**Task**
Please find every line below that includes "residues" and report how many there are. Nothing else is needed.

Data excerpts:
---+---

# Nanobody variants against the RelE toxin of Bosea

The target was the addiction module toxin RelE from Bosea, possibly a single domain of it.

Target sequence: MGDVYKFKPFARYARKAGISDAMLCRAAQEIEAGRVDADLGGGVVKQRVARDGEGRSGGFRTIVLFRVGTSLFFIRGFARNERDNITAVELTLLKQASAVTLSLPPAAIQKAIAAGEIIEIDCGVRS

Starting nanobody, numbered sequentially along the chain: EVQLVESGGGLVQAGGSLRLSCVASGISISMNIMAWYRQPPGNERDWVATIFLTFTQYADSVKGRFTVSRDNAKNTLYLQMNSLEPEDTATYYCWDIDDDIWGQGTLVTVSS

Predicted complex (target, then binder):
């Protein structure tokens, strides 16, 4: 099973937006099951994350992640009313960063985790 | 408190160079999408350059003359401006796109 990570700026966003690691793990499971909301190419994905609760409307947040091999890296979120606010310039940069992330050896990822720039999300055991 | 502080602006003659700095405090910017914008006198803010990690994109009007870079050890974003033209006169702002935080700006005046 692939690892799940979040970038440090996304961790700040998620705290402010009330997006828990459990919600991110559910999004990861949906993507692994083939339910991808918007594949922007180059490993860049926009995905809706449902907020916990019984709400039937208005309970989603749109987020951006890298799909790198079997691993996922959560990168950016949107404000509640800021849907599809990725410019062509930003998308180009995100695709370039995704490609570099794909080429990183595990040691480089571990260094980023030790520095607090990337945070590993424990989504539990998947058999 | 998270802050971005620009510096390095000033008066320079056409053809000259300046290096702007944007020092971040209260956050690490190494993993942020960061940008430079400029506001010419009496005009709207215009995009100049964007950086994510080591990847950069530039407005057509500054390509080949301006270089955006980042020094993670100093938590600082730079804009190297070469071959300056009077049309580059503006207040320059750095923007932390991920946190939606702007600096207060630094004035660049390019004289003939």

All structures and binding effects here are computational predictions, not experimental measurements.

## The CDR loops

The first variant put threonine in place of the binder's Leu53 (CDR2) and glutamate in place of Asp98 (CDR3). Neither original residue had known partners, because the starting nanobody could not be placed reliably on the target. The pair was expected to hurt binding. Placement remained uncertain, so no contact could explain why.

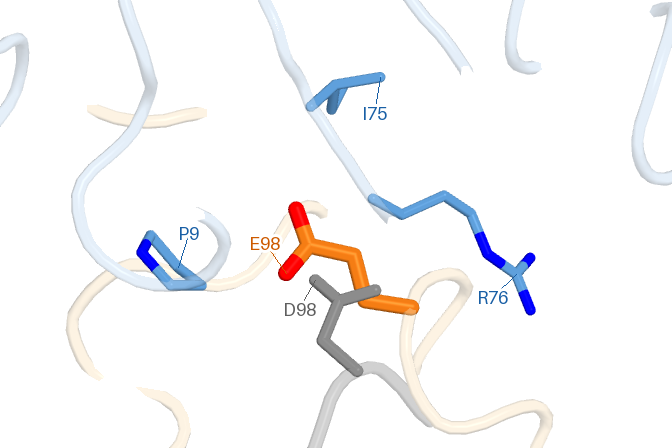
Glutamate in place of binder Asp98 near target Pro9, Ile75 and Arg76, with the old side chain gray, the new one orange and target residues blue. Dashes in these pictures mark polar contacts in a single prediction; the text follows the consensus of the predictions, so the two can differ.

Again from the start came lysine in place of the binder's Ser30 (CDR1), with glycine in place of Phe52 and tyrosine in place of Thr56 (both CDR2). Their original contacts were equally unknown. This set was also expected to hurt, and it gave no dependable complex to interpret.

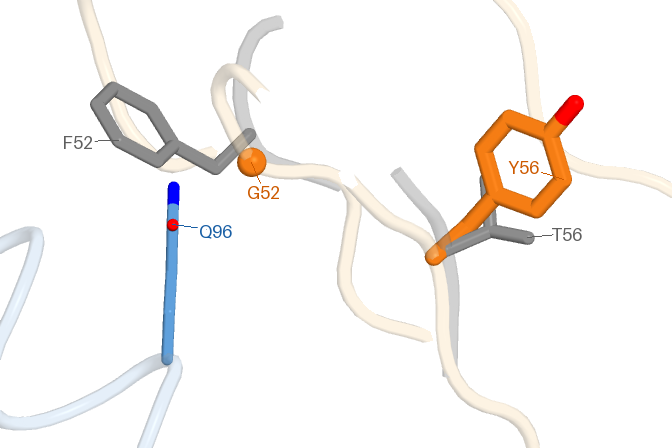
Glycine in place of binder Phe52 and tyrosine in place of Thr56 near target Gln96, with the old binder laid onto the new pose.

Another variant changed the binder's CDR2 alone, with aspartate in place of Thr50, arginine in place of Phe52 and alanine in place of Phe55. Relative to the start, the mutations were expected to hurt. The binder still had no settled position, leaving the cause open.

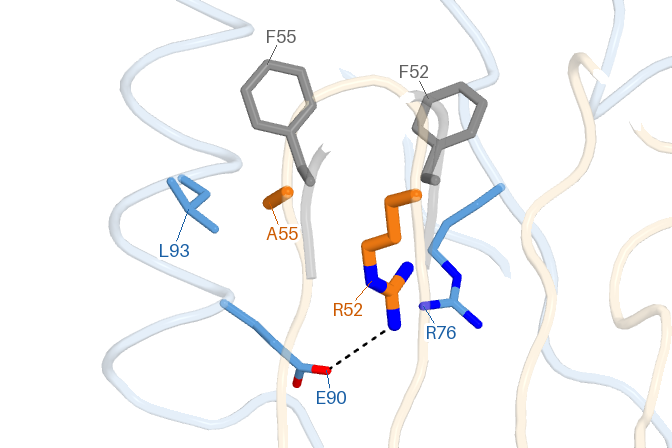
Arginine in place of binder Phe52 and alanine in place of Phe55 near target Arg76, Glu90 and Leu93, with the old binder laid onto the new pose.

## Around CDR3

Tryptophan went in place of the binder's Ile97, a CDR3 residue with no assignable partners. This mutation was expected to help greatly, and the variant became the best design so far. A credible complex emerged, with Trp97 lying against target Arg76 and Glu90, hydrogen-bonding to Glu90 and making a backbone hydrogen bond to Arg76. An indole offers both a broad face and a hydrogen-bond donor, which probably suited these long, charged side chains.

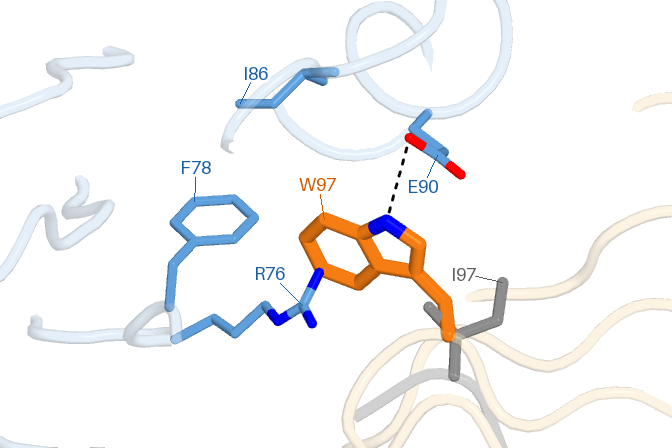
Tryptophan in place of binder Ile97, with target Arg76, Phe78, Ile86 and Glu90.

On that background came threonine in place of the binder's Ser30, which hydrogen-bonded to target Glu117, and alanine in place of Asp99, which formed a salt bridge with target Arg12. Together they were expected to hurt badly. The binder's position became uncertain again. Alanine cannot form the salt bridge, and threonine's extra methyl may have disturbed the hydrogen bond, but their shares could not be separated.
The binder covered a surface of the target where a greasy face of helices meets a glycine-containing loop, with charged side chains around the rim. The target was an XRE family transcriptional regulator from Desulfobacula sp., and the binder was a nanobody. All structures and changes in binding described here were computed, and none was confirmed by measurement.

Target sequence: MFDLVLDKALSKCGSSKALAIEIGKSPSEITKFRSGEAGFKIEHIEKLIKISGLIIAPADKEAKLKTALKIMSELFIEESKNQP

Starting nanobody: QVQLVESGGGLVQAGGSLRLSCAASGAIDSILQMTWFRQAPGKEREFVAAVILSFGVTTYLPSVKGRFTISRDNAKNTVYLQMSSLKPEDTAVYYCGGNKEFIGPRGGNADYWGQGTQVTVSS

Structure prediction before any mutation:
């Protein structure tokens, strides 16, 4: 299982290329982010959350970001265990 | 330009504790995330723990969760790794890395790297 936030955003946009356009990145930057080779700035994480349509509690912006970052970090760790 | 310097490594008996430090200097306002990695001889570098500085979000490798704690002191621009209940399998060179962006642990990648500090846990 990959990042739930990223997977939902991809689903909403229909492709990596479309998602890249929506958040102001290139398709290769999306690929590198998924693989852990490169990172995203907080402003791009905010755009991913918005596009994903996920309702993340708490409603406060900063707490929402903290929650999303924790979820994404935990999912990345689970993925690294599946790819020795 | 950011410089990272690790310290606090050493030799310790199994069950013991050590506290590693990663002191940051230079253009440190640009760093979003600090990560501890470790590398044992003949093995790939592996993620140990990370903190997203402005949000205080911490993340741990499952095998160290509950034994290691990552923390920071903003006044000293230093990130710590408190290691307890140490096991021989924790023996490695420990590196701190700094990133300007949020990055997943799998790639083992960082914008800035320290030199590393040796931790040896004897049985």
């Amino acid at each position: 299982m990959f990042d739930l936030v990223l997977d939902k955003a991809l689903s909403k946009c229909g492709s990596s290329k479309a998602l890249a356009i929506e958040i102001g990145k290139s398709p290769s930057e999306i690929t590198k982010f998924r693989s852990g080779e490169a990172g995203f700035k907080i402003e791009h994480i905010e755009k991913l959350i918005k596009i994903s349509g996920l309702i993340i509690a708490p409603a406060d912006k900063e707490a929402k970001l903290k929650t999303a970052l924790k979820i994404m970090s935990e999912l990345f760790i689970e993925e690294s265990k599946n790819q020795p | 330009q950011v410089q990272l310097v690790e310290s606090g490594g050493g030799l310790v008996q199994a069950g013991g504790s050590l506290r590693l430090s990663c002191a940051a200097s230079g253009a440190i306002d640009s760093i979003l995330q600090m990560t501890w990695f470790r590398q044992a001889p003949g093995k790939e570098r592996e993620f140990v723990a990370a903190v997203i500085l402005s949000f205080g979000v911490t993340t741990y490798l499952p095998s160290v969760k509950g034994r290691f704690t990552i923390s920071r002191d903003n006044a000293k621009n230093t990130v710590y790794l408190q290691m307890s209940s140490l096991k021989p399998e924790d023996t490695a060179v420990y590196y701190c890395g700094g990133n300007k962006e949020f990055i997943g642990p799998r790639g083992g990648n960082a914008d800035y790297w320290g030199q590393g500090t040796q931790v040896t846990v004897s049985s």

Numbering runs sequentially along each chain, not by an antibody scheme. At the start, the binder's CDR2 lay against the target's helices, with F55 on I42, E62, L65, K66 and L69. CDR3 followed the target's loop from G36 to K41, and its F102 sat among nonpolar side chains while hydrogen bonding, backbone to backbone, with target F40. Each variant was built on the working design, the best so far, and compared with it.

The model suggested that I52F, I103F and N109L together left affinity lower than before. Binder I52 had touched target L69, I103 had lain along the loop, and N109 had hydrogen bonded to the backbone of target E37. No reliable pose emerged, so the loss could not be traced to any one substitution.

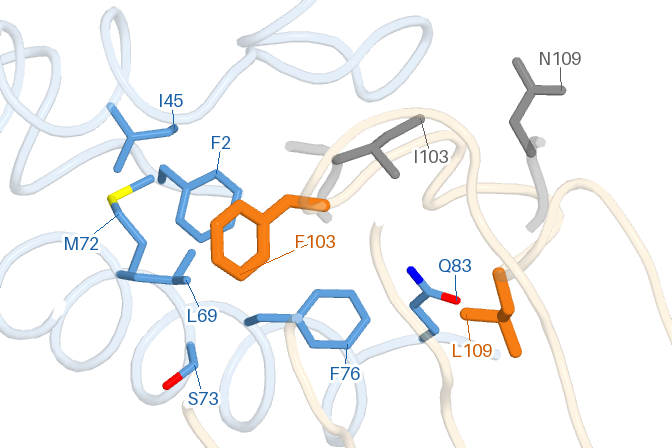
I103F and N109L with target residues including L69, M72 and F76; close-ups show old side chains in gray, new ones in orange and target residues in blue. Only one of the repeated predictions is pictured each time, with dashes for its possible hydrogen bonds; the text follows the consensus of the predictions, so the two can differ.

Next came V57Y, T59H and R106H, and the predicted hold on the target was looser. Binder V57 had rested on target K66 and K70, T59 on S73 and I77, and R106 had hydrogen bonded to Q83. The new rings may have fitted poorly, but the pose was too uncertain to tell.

---+---

**Result of the exercise**
2